What is expected: In the data that follows, find each line containing "loses" and copy it.

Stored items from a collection
%%

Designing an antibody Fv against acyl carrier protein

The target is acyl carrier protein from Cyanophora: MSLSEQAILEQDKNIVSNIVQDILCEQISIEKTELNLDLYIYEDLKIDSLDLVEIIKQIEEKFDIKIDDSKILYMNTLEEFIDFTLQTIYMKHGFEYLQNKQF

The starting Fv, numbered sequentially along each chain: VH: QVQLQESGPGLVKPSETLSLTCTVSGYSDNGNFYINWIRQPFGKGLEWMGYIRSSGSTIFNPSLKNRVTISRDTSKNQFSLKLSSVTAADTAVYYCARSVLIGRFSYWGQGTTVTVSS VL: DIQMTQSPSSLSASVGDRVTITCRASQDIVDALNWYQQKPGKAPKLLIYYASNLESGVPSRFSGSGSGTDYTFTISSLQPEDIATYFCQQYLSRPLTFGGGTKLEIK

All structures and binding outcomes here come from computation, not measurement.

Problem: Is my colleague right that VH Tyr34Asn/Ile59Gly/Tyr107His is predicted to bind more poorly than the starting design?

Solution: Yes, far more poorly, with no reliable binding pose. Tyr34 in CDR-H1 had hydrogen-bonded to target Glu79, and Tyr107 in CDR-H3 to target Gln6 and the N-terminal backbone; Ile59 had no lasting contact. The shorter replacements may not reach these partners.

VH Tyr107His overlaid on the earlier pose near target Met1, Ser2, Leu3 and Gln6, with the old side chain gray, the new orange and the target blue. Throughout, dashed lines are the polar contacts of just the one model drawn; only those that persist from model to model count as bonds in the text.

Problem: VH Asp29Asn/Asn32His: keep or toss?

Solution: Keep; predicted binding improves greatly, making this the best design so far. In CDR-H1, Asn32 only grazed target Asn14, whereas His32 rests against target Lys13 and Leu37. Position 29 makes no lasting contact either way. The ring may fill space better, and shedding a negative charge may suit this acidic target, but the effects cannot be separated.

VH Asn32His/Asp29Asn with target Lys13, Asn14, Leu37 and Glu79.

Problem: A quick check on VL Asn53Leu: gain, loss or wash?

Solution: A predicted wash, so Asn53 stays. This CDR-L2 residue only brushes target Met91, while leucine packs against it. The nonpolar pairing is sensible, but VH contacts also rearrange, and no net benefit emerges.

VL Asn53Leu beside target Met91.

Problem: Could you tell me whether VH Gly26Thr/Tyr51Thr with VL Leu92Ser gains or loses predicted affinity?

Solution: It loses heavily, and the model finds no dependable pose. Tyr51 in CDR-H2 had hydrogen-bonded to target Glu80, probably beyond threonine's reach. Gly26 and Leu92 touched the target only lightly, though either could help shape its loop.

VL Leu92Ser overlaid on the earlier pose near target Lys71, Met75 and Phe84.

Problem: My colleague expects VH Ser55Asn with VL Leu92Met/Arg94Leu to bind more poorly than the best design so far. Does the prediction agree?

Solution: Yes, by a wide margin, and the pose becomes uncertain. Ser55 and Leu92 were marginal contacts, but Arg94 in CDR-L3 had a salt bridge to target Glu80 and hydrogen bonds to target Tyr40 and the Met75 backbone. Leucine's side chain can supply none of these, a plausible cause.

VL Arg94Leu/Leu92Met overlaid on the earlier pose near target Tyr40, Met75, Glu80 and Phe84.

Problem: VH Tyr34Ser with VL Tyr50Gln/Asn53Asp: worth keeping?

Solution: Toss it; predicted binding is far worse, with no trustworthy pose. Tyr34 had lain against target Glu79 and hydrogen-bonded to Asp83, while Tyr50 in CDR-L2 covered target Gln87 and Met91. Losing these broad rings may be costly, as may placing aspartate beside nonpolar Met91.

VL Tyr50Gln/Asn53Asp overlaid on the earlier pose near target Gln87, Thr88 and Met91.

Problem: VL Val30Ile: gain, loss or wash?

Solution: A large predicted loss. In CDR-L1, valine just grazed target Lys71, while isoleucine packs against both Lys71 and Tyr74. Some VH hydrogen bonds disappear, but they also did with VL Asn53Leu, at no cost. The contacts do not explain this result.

%%
%%

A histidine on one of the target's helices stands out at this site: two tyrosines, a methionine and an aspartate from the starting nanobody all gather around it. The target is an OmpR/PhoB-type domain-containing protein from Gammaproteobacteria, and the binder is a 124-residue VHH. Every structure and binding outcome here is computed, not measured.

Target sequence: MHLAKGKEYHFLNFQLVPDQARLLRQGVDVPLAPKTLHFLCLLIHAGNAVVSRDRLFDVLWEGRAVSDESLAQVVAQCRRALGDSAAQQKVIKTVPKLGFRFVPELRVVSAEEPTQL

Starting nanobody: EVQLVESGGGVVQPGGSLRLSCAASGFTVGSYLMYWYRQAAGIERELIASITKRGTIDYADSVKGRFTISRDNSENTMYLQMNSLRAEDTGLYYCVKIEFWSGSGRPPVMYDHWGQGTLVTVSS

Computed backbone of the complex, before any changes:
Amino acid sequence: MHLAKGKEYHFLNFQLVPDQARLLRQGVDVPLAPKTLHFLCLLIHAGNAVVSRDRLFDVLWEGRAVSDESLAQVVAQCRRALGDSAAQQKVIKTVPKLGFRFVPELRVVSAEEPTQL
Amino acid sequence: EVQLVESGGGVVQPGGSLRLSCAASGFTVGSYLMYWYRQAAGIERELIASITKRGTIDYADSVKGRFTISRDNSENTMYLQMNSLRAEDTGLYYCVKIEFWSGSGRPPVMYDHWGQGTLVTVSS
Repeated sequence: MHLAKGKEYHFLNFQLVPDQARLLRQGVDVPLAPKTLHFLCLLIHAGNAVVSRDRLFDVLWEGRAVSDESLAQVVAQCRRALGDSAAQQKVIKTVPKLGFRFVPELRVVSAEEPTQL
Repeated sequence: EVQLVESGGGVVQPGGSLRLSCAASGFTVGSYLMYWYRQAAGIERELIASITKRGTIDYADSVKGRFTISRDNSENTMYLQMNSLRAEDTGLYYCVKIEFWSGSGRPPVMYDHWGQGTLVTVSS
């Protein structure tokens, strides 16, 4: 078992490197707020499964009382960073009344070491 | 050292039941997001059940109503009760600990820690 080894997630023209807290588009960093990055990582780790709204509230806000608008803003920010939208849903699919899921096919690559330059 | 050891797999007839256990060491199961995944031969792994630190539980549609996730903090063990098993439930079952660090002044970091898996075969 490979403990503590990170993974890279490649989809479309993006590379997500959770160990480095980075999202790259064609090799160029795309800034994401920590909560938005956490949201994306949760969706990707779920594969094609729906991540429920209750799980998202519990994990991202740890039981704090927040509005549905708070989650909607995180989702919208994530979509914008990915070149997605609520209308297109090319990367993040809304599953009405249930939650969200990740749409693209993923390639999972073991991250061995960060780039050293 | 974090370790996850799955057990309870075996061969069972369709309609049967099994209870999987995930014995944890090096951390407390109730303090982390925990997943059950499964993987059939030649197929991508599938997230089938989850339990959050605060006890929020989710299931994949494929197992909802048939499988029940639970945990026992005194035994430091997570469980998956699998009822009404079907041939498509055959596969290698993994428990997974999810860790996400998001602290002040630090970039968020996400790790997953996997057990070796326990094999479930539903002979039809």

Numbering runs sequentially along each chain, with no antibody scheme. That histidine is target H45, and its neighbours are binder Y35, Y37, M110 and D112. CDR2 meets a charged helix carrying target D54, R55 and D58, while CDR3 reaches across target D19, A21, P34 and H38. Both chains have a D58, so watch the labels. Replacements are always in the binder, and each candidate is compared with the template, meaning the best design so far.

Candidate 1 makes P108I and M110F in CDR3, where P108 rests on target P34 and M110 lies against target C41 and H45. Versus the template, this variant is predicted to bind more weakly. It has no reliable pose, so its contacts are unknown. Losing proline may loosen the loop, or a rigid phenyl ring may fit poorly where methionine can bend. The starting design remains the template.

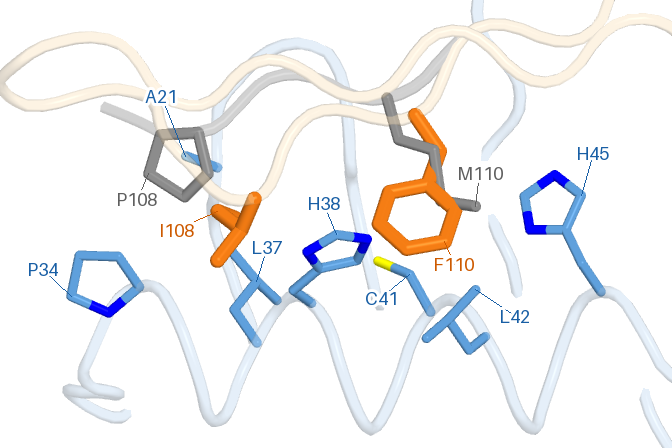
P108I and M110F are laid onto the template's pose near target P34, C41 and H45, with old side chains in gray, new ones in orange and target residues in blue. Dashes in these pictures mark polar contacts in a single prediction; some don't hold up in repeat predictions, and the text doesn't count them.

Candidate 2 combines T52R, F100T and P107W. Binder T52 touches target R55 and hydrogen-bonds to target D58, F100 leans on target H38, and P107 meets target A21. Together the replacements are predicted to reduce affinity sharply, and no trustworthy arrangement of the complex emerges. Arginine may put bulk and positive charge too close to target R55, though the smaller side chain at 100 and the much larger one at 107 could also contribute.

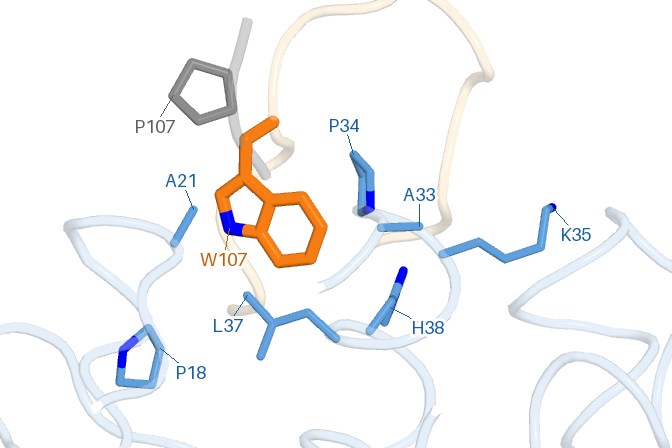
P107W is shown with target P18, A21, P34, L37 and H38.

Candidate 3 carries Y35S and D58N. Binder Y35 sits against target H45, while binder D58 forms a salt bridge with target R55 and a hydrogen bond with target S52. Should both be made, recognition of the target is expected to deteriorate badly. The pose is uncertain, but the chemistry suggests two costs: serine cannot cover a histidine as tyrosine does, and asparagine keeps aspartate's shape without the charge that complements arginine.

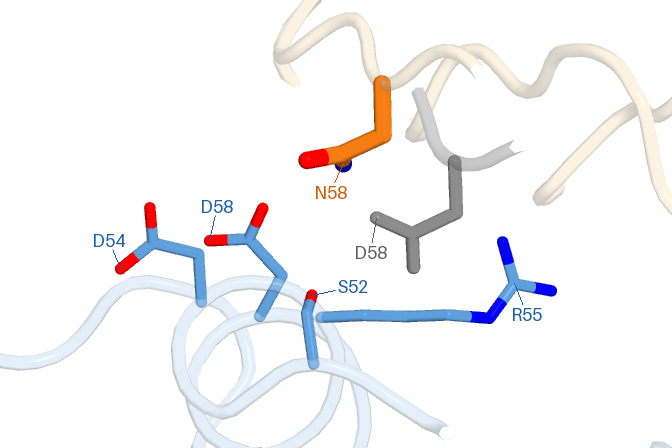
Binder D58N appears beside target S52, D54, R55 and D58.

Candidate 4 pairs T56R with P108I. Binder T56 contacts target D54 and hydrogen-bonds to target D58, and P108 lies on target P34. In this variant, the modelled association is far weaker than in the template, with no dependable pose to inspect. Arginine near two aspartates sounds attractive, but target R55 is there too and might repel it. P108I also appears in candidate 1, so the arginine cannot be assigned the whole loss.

%%

Answer below:
Problem: Could you tell me whether VH Gly26Thr/Tyr51Thr with VL Leu92Ser gains or loses predicted affinity?
Solution: It loses heavily, and the model finds no dependable pose. Tyr51 in CDR-H2 had hydrogen-bonded to target Glu80, probably beyond threonine's reach. Gly26 and Leu92 touched the target only lightly, though either could help shape its loop.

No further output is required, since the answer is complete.